Судя по состоянию нестояния после бутылки вина, фальшивому загару и неровно подведенным глазам, ей вряд ли было больше двадцати.
– Давай отправим тебя домой. – Грей посмотрел на подружку блондинки. – Ты можешь ее проводить?
Та нахмурилась и бросила взгляд на толпу.
– Я… ну… Билеты были очень дорогие…
– Она не может остаться, – с нажимом сказал Грей. За годы работы фиксером он овладел умением сохранять нейтральный тон в ситуациях, в которых больше подходят кулаки. – Где она живет?
– На Манта-Рей-Райз… Ее права в чехле телефона.

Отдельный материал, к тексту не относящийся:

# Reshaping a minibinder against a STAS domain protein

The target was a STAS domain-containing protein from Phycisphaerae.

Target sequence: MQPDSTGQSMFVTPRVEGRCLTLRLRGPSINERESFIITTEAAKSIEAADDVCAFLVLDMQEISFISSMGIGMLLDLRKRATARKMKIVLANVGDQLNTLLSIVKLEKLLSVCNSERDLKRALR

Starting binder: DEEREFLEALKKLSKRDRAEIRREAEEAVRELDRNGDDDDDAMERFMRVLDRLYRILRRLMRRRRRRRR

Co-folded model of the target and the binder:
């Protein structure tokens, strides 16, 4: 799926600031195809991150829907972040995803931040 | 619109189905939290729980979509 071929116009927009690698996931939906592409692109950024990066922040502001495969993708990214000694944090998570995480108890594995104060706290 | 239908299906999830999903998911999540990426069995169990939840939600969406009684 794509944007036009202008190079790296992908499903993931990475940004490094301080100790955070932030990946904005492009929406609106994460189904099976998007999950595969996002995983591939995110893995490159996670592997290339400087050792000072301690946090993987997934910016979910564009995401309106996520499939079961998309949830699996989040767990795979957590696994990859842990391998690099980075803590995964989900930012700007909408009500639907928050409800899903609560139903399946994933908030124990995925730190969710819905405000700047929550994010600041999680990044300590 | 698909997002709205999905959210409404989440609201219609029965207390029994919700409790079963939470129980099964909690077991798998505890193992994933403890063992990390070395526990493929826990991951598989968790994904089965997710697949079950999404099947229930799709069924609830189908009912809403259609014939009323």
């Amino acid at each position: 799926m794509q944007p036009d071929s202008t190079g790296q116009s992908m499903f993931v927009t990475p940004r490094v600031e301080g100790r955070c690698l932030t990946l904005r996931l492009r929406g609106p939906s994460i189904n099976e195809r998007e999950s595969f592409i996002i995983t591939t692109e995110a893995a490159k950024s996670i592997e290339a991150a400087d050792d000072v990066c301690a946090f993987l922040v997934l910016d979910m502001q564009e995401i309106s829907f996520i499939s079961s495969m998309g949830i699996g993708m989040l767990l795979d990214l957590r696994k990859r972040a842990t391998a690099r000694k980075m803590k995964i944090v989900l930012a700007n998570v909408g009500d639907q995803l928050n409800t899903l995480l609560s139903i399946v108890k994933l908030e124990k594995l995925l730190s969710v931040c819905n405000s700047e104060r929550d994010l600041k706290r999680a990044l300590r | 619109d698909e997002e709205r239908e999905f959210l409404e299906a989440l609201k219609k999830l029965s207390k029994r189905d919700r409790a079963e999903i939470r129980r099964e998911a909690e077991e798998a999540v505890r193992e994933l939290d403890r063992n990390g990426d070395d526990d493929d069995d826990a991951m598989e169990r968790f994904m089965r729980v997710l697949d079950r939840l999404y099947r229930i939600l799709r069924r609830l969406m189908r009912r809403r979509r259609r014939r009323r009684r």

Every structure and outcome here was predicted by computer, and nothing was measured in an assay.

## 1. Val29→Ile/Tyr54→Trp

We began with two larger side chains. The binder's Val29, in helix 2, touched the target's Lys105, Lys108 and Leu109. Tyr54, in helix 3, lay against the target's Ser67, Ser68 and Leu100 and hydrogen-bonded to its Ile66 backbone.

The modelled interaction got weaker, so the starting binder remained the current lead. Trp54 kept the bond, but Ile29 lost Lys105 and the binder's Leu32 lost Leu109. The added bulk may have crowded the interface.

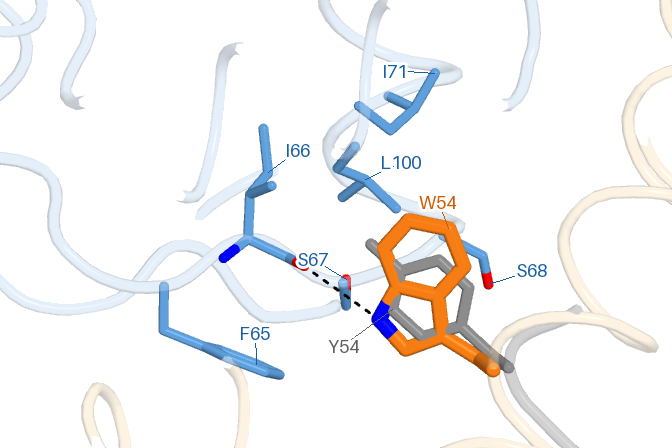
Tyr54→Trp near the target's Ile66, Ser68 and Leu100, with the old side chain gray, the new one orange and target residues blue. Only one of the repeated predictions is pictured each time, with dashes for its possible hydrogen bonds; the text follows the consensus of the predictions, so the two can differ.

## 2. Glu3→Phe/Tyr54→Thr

– Спасибо за помощь, – скрипя зубами, Грей повел «Бэмби» через толпу под громкое объявление аукциониста о том, что торги начнутся через пять минут. Девушка дергалась и извивалась, пытаясь разблокировать телефон, скорее всего, чтобы сделать селфи своего стремительного ухода с аукциона в надежде, что хэштег #ЛукаБарбараниНеСовладалСоМной станет вирусным.
– Эй!
Грей оторвался от телефона, на котором он успел нажать две кнопки, и увидел татуированную особу, которая только что шепталась с Лукой. Теперь она преградила ему выход на парковку.
– Ты что с ней делаешь?
Намек, содержавшийся в вопросе, высек искру раздражения.
– А разве непонятно? Веду в переулок, чтобы вырезать органы и продать на черном рынке.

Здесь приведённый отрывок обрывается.